● INSTRUCTIONS FOR THE TASK
Beginning with the first line of the data below, reproduce every line unchanged, ending with the line that holds "The target was".

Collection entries

┄┄┄┄┄┄

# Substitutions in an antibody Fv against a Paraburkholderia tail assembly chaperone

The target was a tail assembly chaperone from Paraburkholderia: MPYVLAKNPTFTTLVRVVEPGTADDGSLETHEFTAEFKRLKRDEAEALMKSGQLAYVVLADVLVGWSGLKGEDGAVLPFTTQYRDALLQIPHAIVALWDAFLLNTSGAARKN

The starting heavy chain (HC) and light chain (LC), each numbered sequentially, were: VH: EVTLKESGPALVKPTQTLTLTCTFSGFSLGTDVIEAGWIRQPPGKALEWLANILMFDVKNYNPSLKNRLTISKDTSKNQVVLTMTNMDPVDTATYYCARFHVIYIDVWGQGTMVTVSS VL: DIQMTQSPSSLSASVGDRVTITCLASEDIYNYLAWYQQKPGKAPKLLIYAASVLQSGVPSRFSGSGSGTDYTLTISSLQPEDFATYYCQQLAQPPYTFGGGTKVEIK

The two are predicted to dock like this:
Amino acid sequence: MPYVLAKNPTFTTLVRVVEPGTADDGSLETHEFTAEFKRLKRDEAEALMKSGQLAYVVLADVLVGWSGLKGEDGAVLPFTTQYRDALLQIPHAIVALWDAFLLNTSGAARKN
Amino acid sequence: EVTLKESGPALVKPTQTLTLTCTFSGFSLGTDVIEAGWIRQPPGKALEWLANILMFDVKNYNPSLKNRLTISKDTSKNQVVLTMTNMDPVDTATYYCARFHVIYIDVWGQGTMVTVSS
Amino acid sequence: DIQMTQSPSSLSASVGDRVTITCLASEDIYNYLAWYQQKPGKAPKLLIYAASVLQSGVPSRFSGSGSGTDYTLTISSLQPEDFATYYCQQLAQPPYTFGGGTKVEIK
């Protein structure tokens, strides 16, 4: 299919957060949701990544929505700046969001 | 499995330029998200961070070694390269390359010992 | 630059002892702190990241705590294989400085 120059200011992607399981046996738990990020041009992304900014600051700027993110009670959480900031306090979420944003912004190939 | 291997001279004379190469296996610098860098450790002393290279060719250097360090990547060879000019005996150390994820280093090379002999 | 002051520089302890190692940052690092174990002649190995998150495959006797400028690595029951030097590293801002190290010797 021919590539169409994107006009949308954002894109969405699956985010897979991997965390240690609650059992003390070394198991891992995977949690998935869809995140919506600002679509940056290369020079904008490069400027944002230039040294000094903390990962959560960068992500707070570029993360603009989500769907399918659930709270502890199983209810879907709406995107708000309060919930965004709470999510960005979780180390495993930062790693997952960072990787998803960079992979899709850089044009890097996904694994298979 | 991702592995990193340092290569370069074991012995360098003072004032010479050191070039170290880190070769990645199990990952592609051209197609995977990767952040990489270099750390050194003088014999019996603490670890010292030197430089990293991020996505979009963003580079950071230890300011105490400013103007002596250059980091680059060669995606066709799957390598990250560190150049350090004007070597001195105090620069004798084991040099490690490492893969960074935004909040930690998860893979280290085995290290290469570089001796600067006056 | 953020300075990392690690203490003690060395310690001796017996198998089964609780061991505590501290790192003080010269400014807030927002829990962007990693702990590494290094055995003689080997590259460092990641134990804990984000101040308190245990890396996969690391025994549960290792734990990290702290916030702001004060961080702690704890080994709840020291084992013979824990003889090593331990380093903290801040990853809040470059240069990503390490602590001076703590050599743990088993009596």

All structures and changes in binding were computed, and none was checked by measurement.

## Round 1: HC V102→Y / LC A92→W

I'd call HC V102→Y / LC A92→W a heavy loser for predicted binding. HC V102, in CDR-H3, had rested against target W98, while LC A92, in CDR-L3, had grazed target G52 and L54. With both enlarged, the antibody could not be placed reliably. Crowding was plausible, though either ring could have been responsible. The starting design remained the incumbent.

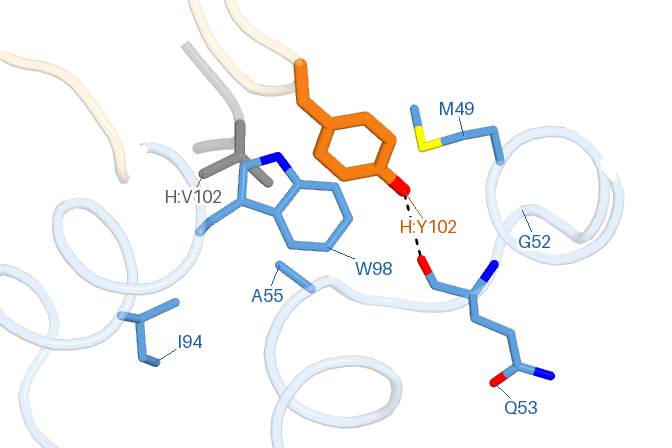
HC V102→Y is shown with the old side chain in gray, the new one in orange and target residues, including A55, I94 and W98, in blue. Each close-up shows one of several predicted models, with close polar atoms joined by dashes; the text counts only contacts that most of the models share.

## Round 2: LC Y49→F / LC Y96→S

┄┄┄┄┄┄

● WRITTEN ANSWER
# Substitutions in an antibody Fv against a Paraburkholderia tail assembly chaperone

The target was a tail assembly chaperone from Paraburkholderia: MPYVLAKNPTFTTLVRVVEPGTADDGSLETHEFTAEFKRLKRDEAEALMKSGQLAYVVLADVLVGWSGLKGEDGAVLPFTTQYRDALLQIPHAIVALWDAFLLNTSGAARKN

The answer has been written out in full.